(Entries taken from a collection)
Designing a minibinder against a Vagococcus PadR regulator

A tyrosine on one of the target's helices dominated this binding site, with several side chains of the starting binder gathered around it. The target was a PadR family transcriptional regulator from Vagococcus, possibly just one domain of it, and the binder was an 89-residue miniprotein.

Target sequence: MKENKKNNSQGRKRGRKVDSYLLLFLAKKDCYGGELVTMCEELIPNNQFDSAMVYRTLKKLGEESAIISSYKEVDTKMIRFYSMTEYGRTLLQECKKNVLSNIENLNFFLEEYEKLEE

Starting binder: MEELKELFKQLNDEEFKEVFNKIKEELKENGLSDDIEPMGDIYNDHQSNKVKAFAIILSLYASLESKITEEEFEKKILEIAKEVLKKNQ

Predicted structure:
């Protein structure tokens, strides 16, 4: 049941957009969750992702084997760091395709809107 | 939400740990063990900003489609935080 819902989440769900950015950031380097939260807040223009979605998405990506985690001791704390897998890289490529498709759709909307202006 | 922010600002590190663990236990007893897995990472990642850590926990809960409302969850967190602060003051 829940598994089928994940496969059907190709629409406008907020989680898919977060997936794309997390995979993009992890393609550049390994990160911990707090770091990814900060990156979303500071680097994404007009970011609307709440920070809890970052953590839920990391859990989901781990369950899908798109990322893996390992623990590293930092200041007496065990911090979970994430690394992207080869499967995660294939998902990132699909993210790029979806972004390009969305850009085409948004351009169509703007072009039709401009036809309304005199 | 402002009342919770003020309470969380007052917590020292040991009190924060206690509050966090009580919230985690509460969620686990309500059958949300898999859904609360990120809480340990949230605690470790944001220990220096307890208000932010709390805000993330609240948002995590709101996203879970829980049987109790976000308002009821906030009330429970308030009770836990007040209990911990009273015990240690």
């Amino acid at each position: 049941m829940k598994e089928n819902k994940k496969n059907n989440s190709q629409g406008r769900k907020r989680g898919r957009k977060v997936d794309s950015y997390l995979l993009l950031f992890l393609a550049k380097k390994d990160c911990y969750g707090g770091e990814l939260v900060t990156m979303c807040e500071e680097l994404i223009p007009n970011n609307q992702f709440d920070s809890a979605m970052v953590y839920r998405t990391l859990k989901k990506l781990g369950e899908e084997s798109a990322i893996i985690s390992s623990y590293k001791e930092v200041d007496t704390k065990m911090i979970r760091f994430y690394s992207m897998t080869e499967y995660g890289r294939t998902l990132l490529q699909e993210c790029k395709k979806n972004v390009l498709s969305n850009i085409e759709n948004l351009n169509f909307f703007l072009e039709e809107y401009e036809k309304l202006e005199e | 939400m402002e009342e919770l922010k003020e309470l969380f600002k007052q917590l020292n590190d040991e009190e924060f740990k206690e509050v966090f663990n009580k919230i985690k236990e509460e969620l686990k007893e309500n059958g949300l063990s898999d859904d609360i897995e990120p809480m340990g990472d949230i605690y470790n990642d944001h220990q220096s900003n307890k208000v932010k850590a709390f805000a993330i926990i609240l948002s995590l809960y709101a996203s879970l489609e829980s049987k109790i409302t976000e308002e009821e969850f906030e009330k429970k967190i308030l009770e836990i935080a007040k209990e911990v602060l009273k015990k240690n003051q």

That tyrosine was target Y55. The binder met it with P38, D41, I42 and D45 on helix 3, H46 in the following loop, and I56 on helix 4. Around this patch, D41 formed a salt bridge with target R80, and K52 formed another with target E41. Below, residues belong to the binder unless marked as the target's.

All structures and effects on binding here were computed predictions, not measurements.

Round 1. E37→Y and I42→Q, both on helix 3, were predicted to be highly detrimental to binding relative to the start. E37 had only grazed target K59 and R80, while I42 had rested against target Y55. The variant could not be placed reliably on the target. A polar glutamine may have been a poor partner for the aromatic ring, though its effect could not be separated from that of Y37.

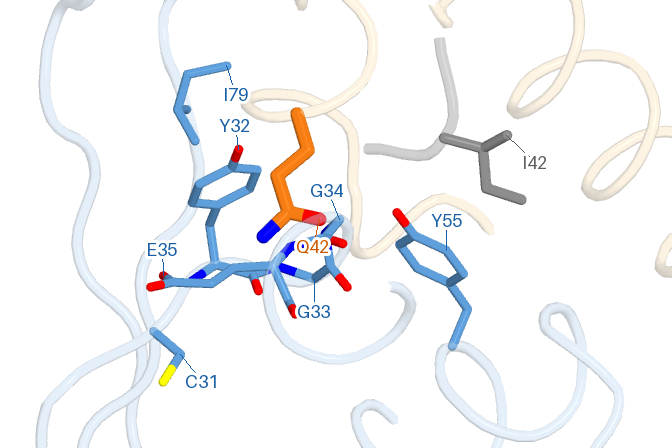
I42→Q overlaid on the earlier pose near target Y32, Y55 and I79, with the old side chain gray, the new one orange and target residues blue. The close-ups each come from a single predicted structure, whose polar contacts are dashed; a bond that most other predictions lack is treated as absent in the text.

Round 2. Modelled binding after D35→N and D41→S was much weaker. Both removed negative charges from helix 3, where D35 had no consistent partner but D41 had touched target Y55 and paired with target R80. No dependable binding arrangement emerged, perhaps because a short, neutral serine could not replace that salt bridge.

▸ What the task requires
Copy the records above exactly, beginning at the line that contains "acid at each" and stopping after the line that contains "All structures and".

▸ Reply
């Amino acid at each position: 049941m829940k598994e089928n819902k994940k496969n059907n989440s190709q629409g406008r769900k907020r989680g898919r957009k977060v997936d794309s950015y997390l995979l993009l950031f992890l393609a550049k380097k390994d990160c911990y969750g707090g770091e990814l939260v900060t990156m979303c807040e500071e680097l994404i223009p007009n970011n609307q992702f709440d920070s809890a979605m970052v953590y839920r998405t990391l859990k989901k990506l781990g369950e899908e084997s798109a990322i893996i985690s390992s623990y590293k001791e930092v200041d007496t704390k065990m911090i979970r760091f994430y690394s992207m897998t080869e499967y995660g890289r294939t998902l990132l490529q699909e993210c790029k395709k979806n972004v390009l498709s969305n850009i085409e759709n948004l351009n169509f909307f703007l072009e039709e809107y401009e036809k309304l202006e005199e | 939400m402002e009342e919770l922010k003020e309470l969380f600002k007052q917590l020292n590190d040991e009190e924060f740990k206690e509050v966090f663990n009580k919230i985690k236990e509460e969620l686990k007893e309500n059958g949300l063990s898999d859904d609360i897995e990120p809480m340990g990472d949230i605690y470790n990642d944001h220990q220096s900003n307890k208000v932010k850590a709390f805000a993330i926990i609240l948002s995590l809960y709101a996203s879970l489609e829980s049987k109790i409302t976000e308002e009821e969850f906030e009330k429970k967190i308030l009770e836990i935080a007040k209990e911990v602060l009273k015990k240690n003051q």

That tyrosine was target Y55. The binder met it with P38, D41, I42 and D45 on helix 3, H46 in the following loop, and I56 on helix 4. Around this patch, D41 formed a salt bridge with target R80, and K52 formed another with target E41. Below, residues belong to the binder unless marked as the target's.

All structures and effects on binding here were computed predictions, not measurements.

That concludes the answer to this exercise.